Proof. As \mathbf f is of class \mathcal C^1 over the open set \Omega, it is differentiable at all its points (due to a standard theorem in analysis). Because of this, we may surely expand \mathbf f(\mathbf x) to first order: \mathbf f(\mathbf x) = \mathbf f(\mathbf x_0) + [\mathsf D^1\mathbf f(\mathbf x_0)](\mathbf x -\mathbf x_0) + |\mathbf x - \mathbf x_0|\mathbf q(\mathbf x - \mathbf x_0), \tag3 where \mathbf q is a function such that \lim_{\mathbf h \to \mathbf 0} \mathbf q(\mathbf h) = \mathbf 0. Let us set D(\varepsilon) := \frac{1}{\operatorname{vol} B_\varepsilon(\mathbf x_0)} \int_{\partial B_\varepsilon (\mathbf x_0)} \mathbf f(\mathbf x) \cdot \hat{\mathbf n}_\varepsilon(\mathbf x) \mathop{}\!da. and let \varepsilon > 0. Substituting our expansion (3) into (2\text a) yields, when B_\varepsilon(\mathbf x_0) \subseteq \Omega, \begin{split} D(\varepsilon) &= \frac{1}{\operatorname{vol} B_\varepsilon(\mathbf x_0)} \int_{\partial B_\varepsilon(\mathbf x_0)} \mathbf f(\mathbf x_0) \cdot \hat{\mathbf n}_\varepsilon(\mathbf x) \mathop{}\!da \\ &\quad + \frac{1}{\operatorname{vol} B_\varepsilon(\mathbf x_0)} \int_{\partial B_\varepsilon(\mathbf x_0)} [\mathsf D^1\mathbf f(\mathbf x_0)](\mathbf x -\mathbf x_0) \cdot \hat{\mathbf n}_\varepsilon(\mathbf x) \mathop{}\!da \\ &\quad + \frac{\varepsilon}{\operatorname{vol} B_\varepsilon(\mathbf x_0)} \int_{\partial B_\varepsilon(\mathbf x_0)} \mathbf q(\mathbf x -\mathbf x_0) \cdot \hat{\mathbf n}_\varepsilon(\mathbf x) \mathop{}\!da, \end{split} \tag4 where we have tacitly substituted |\mathbf x-\mathbf x_0| = \varepsilon in the last integral, since it is performed on the surface of the ball. Let us now evaluate each integral, marking each of them as J_k(\varepsilon), k=1,2,3.

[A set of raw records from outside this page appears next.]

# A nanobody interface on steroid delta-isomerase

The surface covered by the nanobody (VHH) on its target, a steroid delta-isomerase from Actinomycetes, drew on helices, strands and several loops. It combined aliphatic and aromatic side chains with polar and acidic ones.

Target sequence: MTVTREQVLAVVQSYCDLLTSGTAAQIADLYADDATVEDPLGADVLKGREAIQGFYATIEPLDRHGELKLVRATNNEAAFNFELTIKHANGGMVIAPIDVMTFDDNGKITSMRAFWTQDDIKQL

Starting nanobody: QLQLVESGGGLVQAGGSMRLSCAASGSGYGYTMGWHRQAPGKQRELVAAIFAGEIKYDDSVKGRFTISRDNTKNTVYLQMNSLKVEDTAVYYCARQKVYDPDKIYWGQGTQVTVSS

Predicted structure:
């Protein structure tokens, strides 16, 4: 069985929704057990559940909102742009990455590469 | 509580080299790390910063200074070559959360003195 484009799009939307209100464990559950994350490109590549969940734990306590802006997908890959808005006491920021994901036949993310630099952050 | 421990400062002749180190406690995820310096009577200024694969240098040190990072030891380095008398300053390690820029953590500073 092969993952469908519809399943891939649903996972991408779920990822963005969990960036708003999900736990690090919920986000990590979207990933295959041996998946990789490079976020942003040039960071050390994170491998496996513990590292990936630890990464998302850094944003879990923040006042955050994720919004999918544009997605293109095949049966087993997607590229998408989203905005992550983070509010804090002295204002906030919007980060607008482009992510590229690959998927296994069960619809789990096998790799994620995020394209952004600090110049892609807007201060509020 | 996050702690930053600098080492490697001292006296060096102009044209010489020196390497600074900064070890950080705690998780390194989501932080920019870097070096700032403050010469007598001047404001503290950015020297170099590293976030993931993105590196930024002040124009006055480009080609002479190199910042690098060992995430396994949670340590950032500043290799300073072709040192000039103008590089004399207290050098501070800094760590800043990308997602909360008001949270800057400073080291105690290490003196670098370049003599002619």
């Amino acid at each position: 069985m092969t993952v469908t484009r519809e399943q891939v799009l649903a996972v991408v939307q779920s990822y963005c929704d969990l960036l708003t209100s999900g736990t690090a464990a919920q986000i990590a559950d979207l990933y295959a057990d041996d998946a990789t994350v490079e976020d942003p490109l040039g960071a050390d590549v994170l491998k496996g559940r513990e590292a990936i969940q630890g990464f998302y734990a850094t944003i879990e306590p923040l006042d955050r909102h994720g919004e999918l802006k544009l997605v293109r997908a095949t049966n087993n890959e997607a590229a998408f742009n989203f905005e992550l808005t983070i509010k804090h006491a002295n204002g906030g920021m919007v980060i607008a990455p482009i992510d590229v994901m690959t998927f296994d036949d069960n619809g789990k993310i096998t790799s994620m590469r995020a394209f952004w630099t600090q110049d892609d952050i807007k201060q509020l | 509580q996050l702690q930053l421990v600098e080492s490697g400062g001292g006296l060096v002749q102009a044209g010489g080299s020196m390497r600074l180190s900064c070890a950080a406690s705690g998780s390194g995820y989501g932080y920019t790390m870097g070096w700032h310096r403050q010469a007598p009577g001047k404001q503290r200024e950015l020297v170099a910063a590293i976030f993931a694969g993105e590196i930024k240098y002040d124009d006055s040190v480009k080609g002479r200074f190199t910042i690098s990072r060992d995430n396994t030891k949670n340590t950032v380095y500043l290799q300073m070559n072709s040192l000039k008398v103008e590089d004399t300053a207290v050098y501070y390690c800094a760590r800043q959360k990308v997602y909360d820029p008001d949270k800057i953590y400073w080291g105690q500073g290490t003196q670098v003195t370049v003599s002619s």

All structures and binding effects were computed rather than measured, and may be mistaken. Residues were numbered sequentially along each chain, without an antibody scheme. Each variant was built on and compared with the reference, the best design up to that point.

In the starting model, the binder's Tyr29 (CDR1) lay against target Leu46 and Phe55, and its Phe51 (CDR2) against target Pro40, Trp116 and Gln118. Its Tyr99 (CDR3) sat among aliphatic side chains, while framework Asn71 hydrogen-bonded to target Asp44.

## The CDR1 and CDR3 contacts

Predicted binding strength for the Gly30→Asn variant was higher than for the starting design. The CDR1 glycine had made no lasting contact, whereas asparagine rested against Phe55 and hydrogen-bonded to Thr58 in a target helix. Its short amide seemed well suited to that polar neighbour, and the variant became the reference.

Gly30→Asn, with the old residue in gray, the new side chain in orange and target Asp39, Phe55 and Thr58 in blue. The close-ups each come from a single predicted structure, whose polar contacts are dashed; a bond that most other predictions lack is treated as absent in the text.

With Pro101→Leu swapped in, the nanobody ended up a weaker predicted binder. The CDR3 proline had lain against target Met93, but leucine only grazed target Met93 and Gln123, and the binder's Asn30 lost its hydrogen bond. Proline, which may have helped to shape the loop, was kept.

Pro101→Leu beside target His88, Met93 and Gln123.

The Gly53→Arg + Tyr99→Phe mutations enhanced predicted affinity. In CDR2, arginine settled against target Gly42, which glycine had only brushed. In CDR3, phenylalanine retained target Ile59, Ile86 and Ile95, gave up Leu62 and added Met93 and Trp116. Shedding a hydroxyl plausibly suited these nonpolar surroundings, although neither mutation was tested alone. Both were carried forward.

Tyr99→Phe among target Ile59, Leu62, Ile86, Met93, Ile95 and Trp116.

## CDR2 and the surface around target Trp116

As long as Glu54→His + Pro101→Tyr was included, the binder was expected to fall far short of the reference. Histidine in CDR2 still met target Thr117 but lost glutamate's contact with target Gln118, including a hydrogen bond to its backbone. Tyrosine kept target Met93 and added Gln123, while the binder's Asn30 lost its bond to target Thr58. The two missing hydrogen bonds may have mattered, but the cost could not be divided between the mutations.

Notice that \hat{\mathbf n}_\varepsilon is an odd function, i.e. \hat{\mathbf n}_\varepsilon(-\mathbf x) = -\hat{\mathbf n}_\varepsilon(\mathbf x), \quad \forall \mathbf x \in \partial B_\varepsilon(\mathbf x_0); hence the integrand \mathbf f(\mathbf x_0) \cdot \hat{\mathbf n}_\varepsilon of J_1(\varepsilon) is also odd, and since the domain \partial B_\varepsilon(\mathbf x_0) is symmetric about the origin, we may conclude that J_1(\varepsilon) = 0.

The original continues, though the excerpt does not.